While Australia has been a pioneering adopter of BIM in certain key areas, some experts contend that greater effort is needed to maintain and upgrade skill levels across the engineering and construction sectors as whole.

According to Christopher Byrne, a teacher at the Swinburne University of Technology, BIM expertise continues to remain highly inconsistent amongst engineers and building sector professionals within Australia.

Christopher Byrne

Christopher Byrne

“The skill level of people in our industry varies widely – from people who are proficient in their field and able to implement BIM management plans, to those who ask us ‘what is this BIM thing?’” said Byrne. “And even when we see great examples of people working with BIM, it is generally a pocket within the organisation rather than the whole supply chain.”

According to Byrne, a number of training and education options are already on the market that cater to both clients and members of industry across a range of expertise levels in order to either build skills or remedy knowledge deficits.

These training options vary tremendously, however, in depth, quality and cost, with many courses failing to address the full potential of available tools.

“The problem is that there are some courses out there that are only meeting minor industry needs,” said Byrne. “We’ve seen vocational courses of competency pop up across the state, where they just put an arbitrary figure up there and get people to come along in order to teach them BIM.

“From our research we’ve noticed that they’re really about BIM from just a design perspective, so not really about BIM itself.”

In terms of a BIM primer for novices, Byrne points to the benefits of more informative and comparatively inexpensive one-day sessions that can clear up misconceptions on the technology and provide people with a better idea of its potential capabilities.

“We’re finding there a lot of misinformation out there on BIM and much training and information appears to silo-driven– so BIM from just an engineering or design point of view,” he said. “Most people still think BIM is just 3D modelling with clash detection.”

“We’re running some information sessions and one day workshops on exactly what BIM is and how it relates to them – so taking it back one step.”

Byrne points to the utility of having two different sets of such courses – one for industry, for which the price is around several hundred dollars per head, and another for potential BIM clients, which is provided free of charge.

“Being a university, we want to educate the first port of call, which is the client – helping them understand what BIM is and why they might need it,” he said. “We don’t charge for these because they’re more about raising awareness of BIM potential.”

At the more sophisticated end, BIM education in Australia encompasses project simulations for advanced professionals and training within tertiary curricula.

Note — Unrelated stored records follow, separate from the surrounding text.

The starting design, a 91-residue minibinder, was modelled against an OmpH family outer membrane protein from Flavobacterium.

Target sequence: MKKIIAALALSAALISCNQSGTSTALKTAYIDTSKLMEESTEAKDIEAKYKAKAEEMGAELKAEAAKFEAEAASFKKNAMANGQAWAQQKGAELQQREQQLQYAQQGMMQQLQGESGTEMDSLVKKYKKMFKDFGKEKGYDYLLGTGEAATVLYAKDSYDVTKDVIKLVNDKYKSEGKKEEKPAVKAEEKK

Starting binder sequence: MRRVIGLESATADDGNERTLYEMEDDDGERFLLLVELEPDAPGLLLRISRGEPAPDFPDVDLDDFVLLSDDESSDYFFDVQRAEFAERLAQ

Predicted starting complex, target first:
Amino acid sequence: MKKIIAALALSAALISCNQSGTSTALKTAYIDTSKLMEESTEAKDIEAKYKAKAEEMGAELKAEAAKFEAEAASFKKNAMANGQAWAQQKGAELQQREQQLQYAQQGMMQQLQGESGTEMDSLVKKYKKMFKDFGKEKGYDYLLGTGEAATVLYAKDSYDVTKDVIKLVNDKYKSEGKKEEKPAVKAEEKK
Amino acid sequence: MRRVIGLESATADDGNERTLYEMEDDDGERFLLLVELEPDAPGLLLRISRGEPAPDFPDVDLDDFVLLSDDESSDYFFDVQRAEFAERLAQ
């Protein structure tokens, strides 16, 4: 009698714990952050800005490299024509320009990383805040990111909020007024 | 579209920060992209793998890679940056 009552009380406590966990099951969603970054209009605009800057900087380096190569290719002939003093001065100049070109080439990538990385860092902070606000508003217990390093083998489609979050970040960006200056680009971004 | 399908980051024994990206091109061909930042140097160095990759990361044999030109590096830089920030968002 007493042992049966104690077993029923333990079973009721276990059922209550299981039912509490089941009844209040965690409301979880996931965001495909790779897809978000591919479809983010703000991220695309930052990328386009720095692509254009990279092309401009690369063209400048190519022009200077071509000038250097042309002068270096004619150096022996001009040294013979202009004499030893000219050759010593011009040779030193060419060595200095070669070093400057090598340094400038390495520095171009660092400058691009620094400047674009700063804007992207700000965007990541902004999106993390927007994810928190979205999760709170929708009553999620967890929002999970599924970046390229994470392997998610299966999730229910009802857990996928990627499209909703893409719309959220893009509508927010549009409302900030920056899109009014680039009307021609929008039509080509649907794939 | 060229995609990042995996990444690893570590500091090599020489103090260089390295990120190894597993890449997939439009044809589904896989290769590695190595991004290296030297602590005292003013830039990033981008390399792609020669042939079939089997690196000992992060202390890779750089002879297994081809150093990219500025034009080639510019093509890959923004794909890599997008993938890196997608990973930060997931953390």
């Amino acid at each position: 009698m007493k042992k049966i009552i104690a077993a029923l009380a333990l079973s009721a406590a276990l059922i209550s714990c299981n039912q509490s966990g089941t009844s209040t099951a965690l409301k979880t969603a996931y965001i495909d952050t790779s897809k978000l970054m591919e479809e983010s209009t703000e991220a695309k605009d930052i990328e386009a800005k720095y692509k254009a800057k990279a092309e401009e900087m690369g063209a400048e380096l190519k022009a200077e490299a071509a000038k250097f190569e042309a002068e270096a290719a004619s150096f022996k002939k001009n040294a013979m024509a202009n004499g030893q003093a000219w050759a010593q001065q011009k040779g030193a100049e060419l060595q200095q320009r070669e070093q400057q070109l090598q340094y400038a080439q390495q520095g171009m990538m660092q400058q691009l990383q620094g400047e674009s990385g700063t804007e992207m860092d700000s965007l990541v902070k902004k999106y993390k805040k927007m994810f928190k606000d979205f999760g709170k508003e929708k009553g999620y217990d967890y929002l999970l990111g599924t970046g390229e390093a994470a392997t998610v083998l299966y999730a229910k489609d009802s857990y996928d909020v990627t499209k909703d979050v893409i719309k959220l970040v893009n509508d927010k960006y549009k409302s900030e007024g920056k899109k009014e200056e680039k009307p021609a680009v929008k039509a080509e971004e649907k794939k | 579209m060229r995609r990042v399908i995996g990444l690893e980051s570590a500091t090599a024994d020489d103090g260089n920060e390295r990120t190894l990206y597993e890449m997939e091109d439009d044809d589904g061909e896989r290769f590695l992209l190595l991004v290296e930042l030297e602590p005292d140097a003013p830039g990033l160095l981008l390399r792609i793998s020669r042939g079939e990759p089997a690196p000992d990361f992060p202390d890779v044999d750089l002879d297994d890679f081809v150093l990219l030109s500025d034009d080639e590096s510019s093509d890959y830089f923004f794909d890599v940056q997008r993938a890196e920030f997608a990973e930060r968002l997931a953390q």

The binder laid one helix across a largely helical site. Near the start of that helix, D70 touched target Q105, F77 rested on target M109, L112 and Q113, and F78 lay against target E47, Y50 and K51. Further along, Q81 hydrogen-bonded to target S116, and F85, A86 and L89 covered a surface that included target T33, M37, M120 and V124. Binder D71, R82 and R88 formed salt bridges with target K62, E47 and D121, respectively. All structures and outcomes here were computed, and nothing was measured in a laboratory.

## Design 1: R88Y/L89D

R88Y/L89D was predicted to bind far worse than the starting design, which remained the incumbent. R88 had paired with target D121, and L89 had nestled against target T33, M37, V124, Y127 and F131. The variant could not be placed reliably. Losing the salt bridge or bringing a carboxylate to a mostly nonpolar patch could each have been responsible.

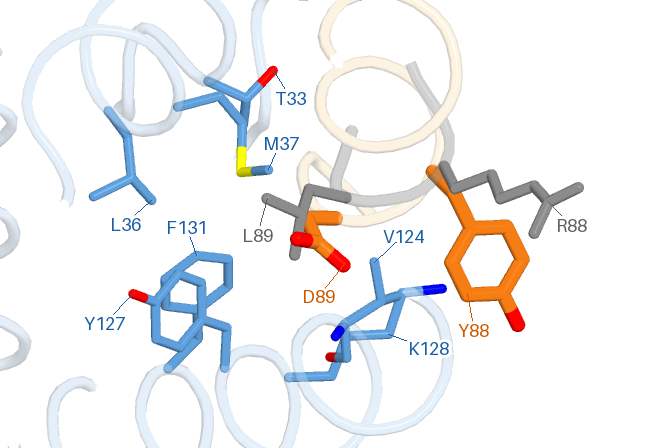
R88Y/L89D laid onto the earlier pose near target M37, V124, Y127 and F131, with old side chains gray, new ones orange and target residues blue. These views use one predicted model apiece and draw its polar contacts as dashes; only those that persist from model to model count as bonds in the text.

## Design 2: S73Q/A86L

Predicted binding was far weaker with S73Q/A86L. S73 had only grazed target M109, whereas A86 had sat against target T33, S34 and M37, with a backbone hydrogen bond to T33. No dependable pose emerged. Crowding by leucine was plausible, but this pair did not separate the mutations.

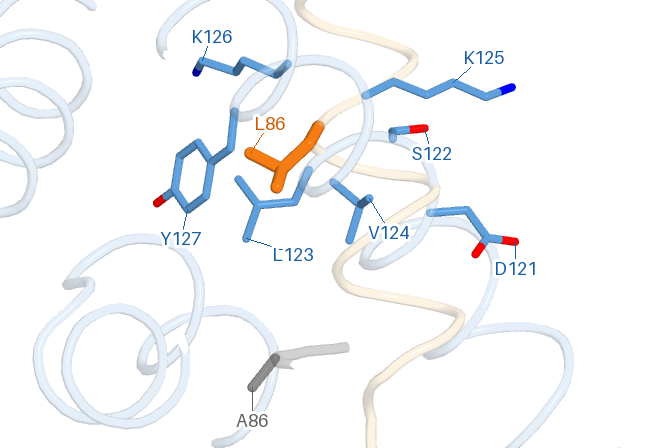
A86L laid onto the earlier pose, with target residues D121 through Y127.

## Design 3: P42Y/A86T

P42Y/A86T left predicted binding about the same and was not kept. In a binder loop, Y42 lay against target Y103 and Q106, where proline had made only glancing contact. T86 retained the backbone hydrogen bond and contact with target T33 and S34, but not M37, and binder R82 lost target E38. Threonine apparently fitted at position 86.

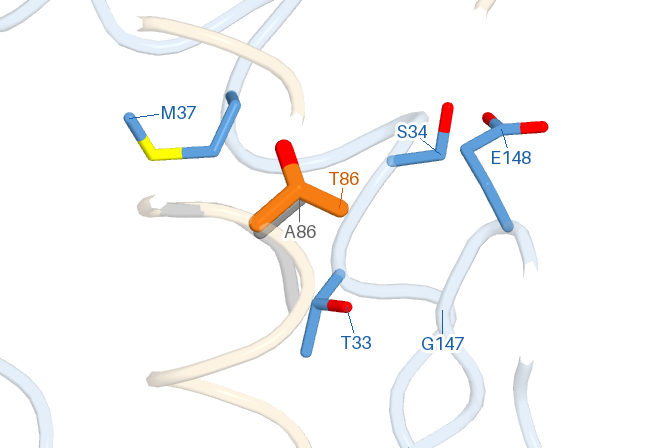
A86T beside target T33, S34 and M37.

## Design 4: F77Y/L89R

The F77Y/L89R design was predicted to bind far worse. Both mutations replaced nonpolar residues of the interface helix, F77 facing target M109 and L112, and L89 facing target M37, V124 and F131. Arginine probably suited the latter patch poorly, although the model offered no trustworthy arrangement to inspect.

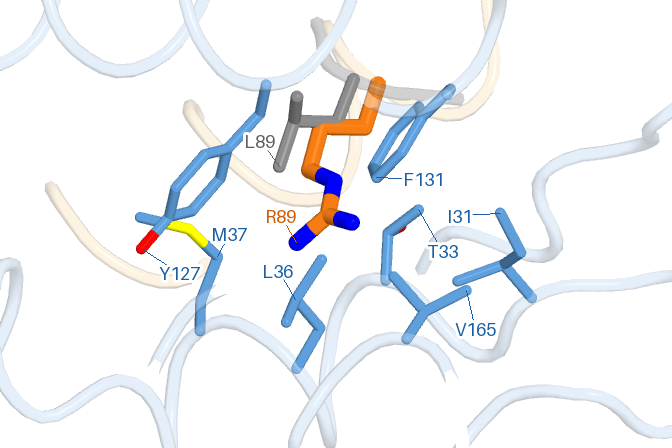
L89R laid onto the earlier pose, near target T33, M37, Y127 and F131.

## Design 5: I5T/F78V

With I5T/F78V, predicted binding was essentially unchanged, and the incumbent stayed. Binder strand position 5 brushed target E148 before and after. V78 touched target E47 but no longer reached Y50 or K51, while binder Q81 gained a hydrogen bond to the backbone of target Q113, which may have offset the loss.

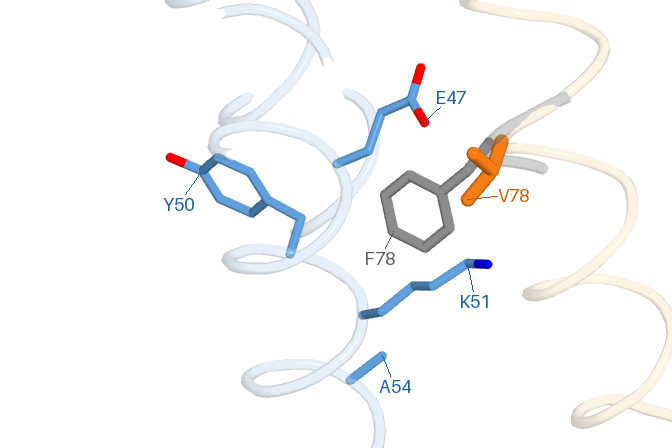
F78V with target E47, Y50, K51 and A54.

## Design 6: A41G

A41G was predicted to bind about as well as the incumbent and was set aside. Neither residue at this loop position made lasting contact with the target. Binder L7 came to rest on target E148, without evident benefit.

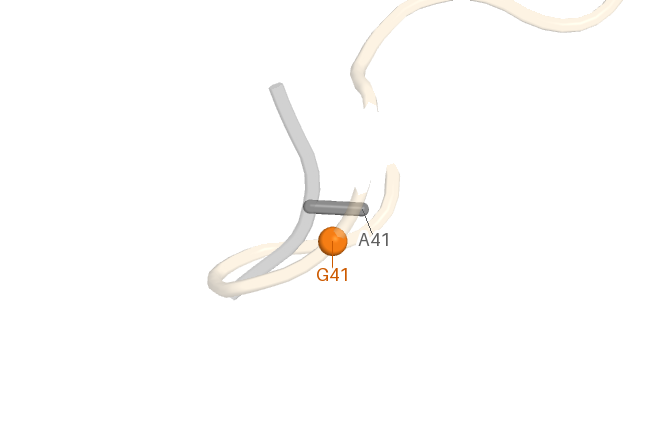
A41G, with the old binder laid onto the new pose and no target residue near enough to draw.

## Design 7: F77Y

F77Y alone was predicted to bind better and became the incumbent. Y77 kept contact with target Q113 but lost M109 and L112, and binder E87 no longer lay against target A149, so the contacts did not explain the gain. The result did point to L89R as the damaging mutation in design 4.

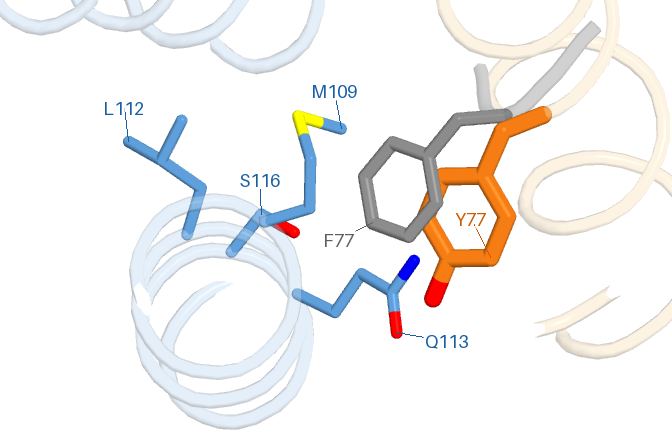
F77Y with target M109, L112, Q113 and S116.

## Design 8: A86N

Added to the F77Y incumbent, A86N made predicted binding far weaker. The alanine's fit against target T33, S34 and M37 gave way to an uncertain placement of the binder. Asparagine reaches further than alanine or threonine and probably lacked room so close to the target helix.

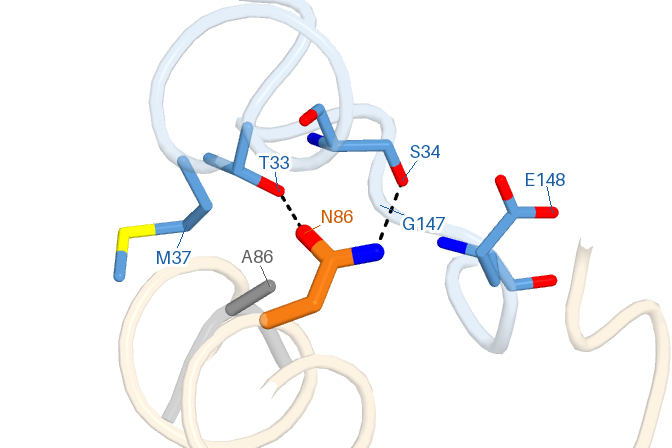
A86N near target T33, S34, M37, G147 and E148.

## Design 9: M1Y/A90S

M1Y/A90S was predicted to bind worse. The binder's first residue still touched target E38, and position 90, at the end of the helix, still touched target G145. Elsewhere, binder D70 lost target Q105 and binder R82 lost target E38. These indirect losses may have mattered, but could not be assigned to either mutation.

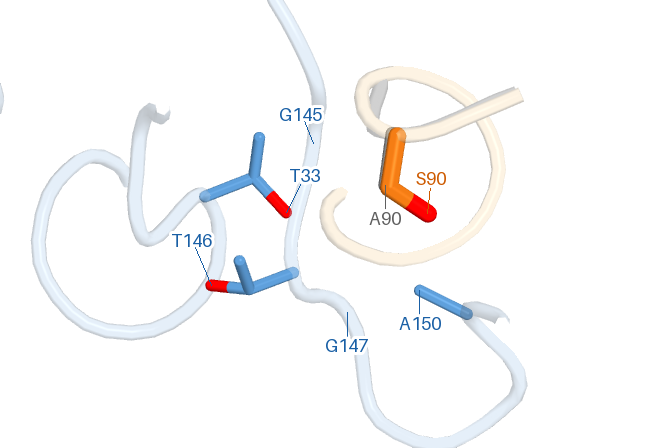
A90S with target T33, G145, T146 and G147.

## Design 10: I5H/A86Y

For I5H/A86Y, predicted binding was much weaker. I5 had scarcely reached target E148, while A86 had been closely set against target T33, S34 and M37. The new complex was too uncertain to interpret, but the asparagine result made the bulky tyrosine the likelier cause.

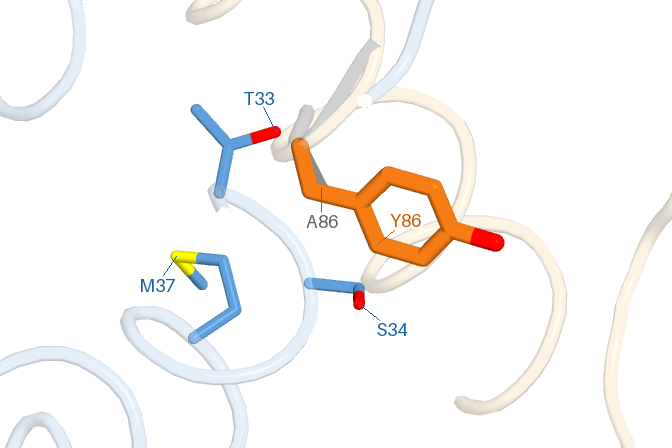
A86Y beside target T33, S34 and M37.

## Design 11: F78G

“You also have some more expensive courses that are three day virtual projects courses that are multi-disciplinary – so they could be anywhere from fifteen hundred dollars to two and a half grand,” said Byrne.

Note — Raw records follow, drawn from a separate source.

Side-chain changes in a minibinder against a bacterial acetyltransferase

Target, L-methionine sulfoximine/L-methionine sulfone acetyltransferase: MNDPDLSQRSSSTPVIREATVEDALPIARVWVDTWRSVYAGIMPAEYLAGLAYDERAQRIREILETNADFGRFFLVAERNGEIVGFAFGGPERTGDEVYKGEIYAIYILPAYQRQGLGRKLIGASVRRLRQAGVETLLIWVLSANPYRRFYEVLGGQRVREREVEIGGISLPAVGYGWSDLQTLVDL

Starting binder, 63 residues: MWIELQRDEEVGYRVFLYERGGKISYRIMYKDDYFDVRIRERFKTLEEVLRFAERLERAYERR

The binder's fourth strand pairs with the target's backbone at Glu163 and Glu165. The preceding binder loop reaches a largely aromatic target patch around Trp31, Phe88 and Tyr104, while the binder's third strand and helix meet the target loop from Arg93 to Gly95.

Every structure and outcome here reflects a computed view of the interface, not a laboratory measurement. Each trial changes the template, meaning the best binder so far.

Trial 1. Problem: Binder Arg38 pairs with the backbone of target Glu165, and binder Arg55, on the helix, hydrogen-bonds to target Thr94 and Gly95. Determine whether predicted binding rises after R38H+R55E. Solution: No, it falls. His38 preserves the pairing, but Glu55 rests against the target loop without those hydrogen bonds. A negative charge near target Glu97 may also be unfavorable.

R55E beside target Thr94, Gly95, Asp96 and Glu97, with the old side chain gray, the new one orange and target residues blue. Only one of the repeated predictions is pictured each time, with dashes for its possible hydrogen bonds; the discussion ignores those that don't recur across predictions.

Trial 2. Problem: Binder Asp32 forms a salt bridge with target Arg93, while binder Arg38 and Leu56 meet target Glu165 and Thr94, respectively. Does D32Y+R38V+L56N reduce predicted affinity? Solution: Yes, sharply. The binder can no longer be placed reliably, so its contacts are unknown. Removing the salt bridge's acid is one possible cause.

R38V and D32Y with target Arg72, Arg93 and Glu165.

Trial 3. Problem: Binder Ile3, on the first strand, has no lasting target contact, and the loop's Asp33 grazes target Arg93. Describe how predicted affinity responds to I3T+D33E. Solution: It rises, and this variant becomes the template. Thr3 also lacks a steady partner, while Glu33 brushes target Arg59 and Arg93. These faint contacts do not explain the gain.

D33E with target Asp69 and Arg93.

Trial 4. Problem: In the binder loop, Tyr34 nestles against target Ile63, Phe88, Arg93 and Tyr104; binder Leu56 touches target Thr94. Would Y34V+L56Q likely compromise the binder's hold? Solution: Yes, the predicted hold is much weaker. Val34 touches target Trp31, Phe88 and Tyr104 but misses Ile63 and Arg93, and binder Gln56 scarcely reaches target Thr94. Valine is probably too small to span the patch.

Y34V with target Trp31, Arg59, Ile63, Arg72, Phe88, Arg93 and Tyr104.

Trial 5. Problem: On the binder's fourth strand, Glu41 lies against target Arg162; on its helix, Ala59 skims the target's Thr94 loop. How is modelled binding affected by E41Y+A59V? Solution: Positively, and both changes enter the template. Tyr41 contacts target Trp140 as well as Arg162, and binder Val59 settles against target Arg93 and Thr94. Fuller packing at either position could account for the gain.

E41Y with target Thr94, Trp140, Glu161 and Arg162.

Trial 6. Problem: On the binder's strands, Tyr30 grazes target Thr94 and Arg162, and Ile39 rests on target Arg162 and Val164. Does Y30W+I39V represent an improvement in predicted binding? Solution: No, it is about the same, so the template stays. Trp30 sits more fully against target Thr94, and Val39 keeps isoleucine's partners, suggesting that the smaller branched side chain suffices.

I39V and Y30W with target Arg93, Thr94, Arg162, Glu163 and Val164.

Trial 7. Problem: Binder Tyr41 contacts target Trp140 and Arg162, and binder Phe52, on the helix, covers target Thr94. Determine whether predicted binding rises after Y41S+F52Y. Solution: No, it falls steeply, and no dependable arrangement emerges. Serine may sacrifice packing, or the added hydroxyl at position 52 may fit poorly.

“They’re quite detailed and in-depth – they take somebody through their component of a BIM project working in collaboration with the other disciplines – the architects, engineers and construction professionals in the room.”

In addition to standalone one-off training sessions, university institutions are also beginning to include BIM in their established curricula.

“You also have BIM training in the form of course units within a degree that link in with architecture, engineering, and would be charged as such,” Byrne said.

While there is still no nationwide government funded platform for BIM training, Byrne nonetheless feels that existing measures instituted by the education sector are more than sufficient.

“Current training platforms should definitely be capable of satisfying the future BIM needs of industry,” he said. “We’re definitely on the right track for what a BIM standard of education should be.”